What you have to do. No pictures go in the copy; everything else in the records below must be output exactly.

The data.
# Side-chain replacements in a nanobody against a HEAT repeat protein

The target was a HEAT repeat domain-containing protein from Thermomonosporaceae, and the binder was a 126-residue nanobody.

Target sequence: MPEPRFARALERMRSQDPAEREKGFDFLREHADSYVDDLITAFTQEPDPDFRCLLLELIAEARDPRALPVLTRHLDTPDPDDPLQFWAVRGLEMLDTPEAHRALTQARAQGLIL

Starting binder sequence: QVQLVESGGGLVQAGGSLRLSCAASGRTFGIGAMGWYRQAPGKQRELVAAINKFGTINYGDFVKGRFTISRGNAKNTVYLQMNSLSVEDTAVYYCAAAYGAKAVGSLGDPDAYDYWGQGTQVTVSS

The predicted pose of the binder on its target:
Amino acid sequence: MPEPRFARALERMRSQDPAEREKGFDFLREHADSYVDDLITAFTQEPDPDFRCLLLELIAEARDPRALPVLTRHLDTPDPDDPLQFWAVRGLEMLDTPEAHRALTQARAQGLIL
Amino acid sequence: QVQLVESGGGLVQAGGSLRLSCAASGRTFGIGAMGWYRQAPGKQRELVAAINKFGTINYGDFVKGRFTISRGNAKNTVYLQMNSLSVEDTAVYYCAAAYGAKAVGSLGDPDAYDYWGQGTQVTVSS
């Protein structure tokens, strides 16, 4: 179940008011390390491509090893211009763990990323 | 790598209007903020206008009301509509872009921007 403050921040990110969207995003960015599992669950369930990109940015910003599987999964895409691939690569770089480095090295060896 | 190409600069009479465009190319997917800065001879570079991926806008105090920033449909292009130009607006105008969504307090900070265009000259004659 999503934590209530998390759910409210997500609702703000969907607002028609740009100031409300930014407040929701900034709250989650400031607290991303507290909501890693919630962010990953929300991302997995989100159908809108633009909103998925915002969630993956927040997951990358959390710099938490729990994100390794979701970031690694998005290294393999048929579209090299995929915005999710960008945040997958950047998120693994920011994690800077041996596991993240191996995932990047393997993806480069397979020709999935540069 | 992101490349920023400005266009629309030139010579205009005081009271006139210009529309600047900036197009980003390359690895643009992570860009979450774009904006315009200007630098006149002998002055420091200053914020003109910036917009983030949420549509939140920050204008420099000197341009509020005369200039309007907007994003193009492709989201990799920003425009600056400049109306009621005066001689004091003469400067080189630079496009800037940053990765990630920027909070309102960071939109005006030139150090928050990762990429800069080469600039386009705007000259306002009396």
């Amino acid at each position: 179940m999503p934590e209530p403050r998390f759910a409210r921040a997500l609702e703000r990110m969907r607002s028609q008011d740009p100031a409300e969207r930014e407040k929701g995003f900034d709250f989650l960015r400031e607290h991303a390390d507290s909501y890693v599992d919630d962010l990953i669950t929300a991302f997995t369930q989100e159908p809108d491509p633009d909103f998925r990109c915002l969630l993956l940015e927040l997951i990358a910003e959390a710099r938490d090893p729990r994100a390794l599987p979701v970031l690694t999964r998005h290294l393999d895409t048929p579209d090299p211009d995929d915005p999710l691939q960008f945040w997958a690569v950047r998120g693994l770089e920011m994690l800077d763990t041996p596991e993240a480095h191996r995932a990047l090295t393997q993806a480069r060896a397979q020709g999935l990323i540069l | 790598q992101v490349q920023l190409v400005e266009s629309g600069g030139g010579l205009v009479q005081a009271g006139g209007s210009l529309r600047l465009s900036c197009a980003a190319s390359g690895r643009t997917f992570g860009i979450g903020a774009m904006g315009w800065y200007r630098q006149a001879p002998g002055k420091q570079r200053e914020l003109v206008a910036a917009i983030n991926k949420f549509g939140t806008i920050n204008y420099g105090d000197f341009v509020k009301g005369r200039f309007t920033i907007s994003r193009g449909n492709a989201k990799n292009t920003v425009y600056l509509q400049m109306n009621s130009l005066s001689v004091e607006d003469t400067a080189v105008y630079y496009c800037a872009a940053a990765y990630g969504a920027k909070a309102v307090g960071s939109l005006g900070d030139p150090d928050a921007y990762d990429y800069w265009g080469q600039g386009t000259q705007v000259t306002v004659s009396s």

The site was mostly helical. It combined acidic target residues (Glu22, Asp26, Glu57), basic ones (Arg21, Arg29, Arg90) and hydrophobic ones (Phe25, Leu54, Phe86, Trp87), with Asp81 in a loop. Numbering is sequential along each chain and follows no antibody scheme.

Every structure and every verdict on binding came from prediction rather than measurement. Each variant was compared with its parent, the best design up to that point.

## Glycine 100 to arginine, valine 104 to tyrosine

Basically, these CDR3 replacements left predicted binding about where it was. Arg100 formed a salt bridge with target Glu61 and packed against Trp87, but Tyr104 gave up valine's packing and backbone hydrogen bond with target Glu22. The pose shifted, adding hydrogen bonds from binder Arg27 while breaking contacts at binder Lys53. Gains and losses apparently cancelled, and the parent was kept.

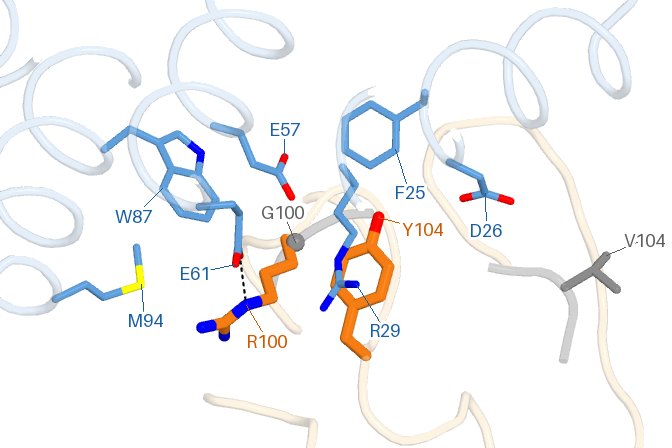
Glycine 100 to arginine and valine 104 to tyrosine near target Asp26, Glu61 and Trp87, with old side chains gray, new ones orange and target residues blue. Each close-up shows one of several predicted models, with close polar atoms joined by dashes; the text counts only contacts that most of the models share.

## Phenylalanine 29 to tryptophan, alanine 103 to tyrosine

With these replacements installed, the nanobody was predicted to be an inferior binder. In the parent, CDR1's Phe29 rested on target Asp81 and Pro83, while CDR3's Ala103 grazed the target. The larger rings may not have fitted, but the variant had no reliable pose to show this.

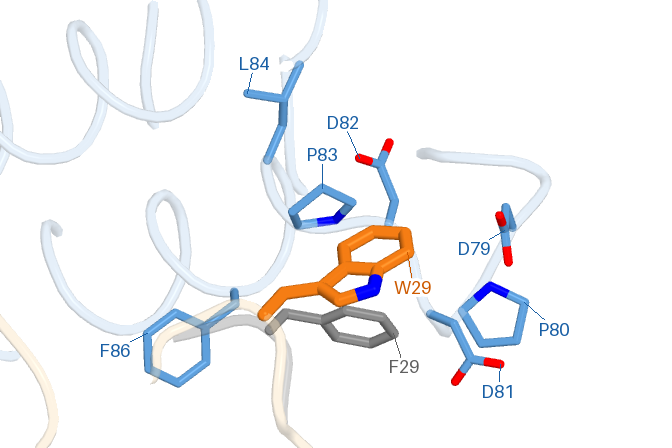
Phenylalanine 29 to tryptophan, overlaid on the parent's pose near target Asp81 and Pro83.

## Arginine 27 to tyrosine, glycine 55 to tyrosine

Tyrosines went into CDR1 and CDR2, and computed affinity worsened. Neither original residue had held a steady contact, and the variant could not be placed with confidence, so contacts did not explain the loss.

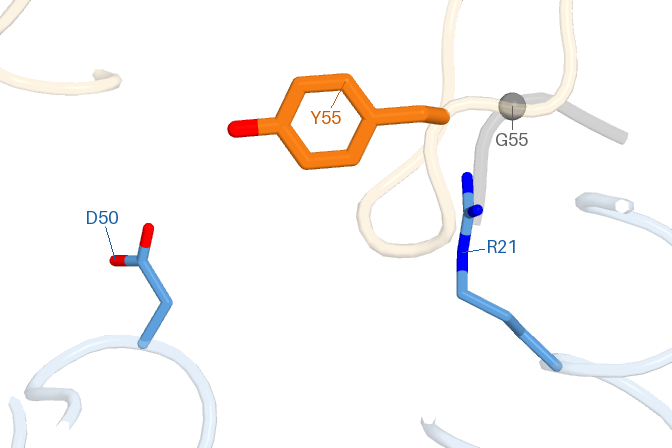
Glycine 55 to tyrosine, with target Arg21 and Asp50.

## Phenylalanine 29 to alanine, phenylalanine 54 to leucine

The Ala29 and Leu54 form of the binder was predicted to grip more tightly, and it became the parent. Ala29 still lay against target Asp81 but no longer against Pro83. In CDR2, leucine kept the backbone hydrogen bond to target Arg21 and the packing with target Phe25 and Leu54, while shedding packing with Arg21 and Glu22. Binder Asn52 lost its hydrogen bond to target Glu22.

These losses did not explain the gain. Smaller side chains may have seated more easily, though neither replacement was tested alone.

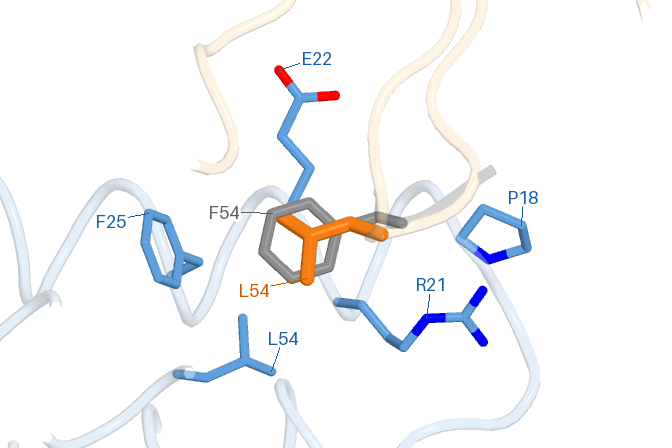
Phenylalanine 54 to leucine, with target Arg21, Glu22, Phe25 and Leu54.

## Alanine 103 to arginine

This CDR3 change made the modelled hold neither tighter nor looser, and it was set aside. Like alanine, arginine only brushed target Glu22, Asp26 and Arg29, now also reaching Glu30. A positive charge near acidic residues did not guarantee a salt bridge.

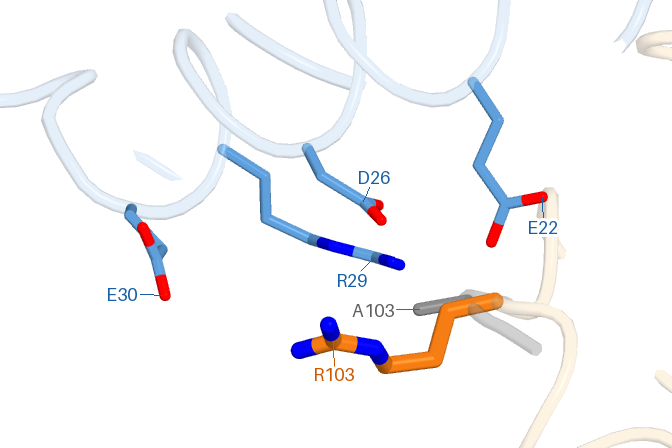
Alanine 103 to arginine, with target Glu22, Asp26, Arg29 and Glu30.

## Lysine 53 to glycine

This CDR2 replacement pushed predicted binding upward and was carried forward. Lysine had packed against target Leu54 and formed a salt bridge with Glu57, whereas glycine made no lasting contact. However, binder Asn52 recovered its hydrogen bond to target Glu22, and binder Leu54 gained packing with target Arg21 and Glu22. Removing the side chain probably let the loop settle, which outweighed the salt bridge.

Task solution.
# Side-chain replacements in a nanobody against a HEAT repeat protein

The target was a HEAT repeat domain-containing protein from Thermomonosporaceae, and the binder was a 126-residue nanobody.

Target sequence: MPEPRFARALERMRSQDPAEREKGFDFLREHADSYVDDLITAFTQEPDPDFRCLLLELIAEARDPRALPVLTRHLDTPDPDDPLQFWAVRGLEMLDTPEAHRALTQARAQGLIL

Starting binder sequence: QVQLVESGGGLVQAGGSLRLSCAASGRTFGIGAMGWYRQAPGKQRELVAAINKFGTINYGDFVKGRFTISRGNAKNTVYLQMNSLSVEDTAVYYCAAAYGAKAVGSLGDPDAYDYWGQGTQVTVSS

The predicted pose of the binder on its target:
Amino acid sequence: MPEPRFARALERMRSQDPAEREKGFDFLREHADSYVDDLITAFTQEPDPDFRCLLLELIAEARDPRALPVLTRHLDTPDPDDPLQFWAVRGLEMLDTPEAHRALTQARAQGLIL
Amino acid sequence: QVQLVESGGGLVQAGGSLRLSCAASGRTFGIGAMGWYRQAPGKQRELVAAINKFGTINYGDFVKGRFTISRGNAKNTVYLQMNSLSVEDTAVYYCAAAYGAKAVGSLGDPDAYDYWGQGTQVTVSS
């Protein structure tokens, strides 16, 4: 179940008011390390491509090893211009763990990323 | 790598209007903020206008009301509509872009921007 403050921040990110969207995003960015599992669950369930990109940015910003599987999964895409691939690569770089480095090295060896 | 190409600069009479465009190319997917800065001879570079991926806008105090920033449909292009130009607006105008969504307090900070265009000259004659 999503934590209530998390759910409210997500609702703000969907607002028609740009100031409300930014407040929701900034709250989650400031607290991303507290909501890693919630962010990953929300991302997995989100159908809108633009909103998925915002969630993956927040997951990358959390710099938490729990994100390794979701970031690694998005290294393999048929579209090299995929915005999710960008945040997958950047998120693994920011994690800077041996596991993240191996995932990047393997993806480069397979020709999935540069 | 992101490349920023400005266009629309030139010579205009005081009271006139210009529309600047900036197009980003390359690895643009992570860009979450774009904006315009200007630098006149002998002055420091200053914020003109910036917009983030949420549509939140920050204008420099000197341009509020005369200039309007907007994003193009492709989201990799920003425009600056400049109306009621005066001689004091003469400067080189630079496009800037940053990765990630920027909070309102960071939109005006030139150090928050990762990429800069080469600039386009705007000259306002009396």
């Amino acid at each position: 179940m999503p934590e209530p403050r998390f759910a409210r921040a997500l609702e703000r990110m969907r607002s028609q008011d740009p100031a409300e969207r930014e407040k929701g995003f900034d709250f989650l960015r400031e607290h991303a390390d507290s909501y890693v599992d919630d962010l990953i669950t929300a991302f997995t369930q989100e159908p809108d491509p633009d909103f998925r990109c915002l969630l993956l940015e927040l997951i990358a910003e959390a710099r938490d090893p729990r994100a390794l599987p979701v970031l690694t999964r998005h290294l393999d895409t048929p579209d090299p211009d995929d915005p999710l691939q960008f945040w997958a690569v950047r998120g693994l770089e920011m994690l800077d763990t041996p596991e993240a480095h191996r995932a990047l090295t393997q993806a480069r060896a397979q020709g999935l990323i540069l | 790598q992101v490349q920023l190409v400005e266009s629309g600069g030139g010579l205009v009479q005081a009271g006139g209007s210009l529309r600047l465009s900036c197009a980003a190319s390359g690895r643009t997917f992570g860009i979450g903020a774009m904006g315009w800065y200007r630098q006149a001879p002998g002055k420091q570079r200053e914020l003109v206008a910036a917009i983030n991926k949420f549509g939140t806008i920050n204008y420099g105090d000197f341009v509020k009301g005369r200039f309007t920033i907007s994003r193009g449909n492709a989201k990799n292009t920003v425009y600056l509509q400049m109306n009621s130009l005066s001689v004091e607006d003469t400067a080189v105008y630079y496009c800037a872009a940053a990765y990630g969504a920027k909070a309102v307090g960071s939109l005006g900070d030139p150090d928050a921007y990762d990429y800069w265009g080469q600039g386009t000259q705007v000259t306002v004659s009396s």

The site was mostly helical. It combined acidic target residues (Glu22, Asp26, Glu57), basic ones (Arg21, Arg29, Arg90) and hydrophobic ones (Phe25, Leu54, Phe86, Trp87), with Asp81 in a loop. Numbering is sequential along each chain and follows no antibody scheme.

Every structure and every verdict on binding came from prediction rather than measurement. Each variant was compared with its parent, the best design up to that point.

## Glycine 100 to arginine, valine 104 to tyrosine

Basically, these CDR3 replacements left predicted binding about where it was. Arg100 formed a salt bridge with target Glu61 and packed against Trp87, but Tyr104 gave up valine's packing and backbone hydrogen bond with target Glu22. The pose shifted, adding hydrogen bonds from binder Arg27 while breaking contacts at binder Lys53. Gains and losses apparently cancelled, and the parent was kept.

Glycine 100 to arginine and valine 104 to tyrosine near target Asp26, Glu61 and Trp87, with old side chains gray, new ones orange and target residues blue. Each close-up shows one of several predicted models, with close polar atoms joined by dashes; the text counts only contacts that most of the models share.

## Phenylalanine 29 to tryptophan, alanine 103 to tyrosine

With these replacements installed, the nanobody was predicted to be an inferior binder. In the parent, CDR1's Phe29 rested on target Asp81 and Pro83, while CDR3's Ala103 grazed the target. The larger rings may not have fitted, but the variant had no reliable pose to show this.

Phenylalanine 29 to tryptophan, overlaid on the parent's pose near target Asp81 and Pro83.

## Arginine 27 to tyrosine, glycine 55 to tyrosine

Tyrosines went into CDR1 and CDR2, and computed affinity worsened. Neither original residue had held a steady contact, and the variant could not be placed with confidence, so contacts did not explain the loss.

Glycine 55 to tyrosine, with target Arg21 and Asp50.

## Phenylalanine 29 to alanine, phenylalanine 54 to leucine

The Ala29 and Leu54 form of the binder was predicted to grip more tightly, and it became the parent. Ala29 still lay against target Asp81 but no longer against Pro83. In CDR2, leucine kept the backbone hydrogen bond to target Arg21 and the packing with target Phe25 and Leu54, while shedding packing with Arg21 and Glu22. Binder Asn52 lost its hydrogen bond to target Glu22.

These losses did not explain the gain. Smaller side chains may have seated more easily, though neither replacement was tested alone.

Phenylalanine 54 to leucine, with target Arg21, Glu22, Phe25 and Leu54.

## Alanine 103 to arginine

This CDR3 change made the modelled hold neither tighter nor looser, and it was set aside. Like alanine, arginine only brushed target Glu22, Asp26 and Arg29, now also reaching Glu30. A positive charge near acidic residues did not guarantee a salt bridge.

Alanine 103 to arginine, with target Glu22, Asp26, Arg29 and Glu30.

## Lysine 53 to glycine

This CDR2 replacement pushed predicted binding upward and was carried forward. Lysine had packed against target Leu54 and formed a salt bridge with Glu57, whereas glycine made no lasting contact. However, binder Asn52 recovered its hydrogen bond to target Glu22, and binder Leu54 gained packing with target Arg21 and Glu22. Removing the side chain probably let the loop settle, which outweighed the salt bridge.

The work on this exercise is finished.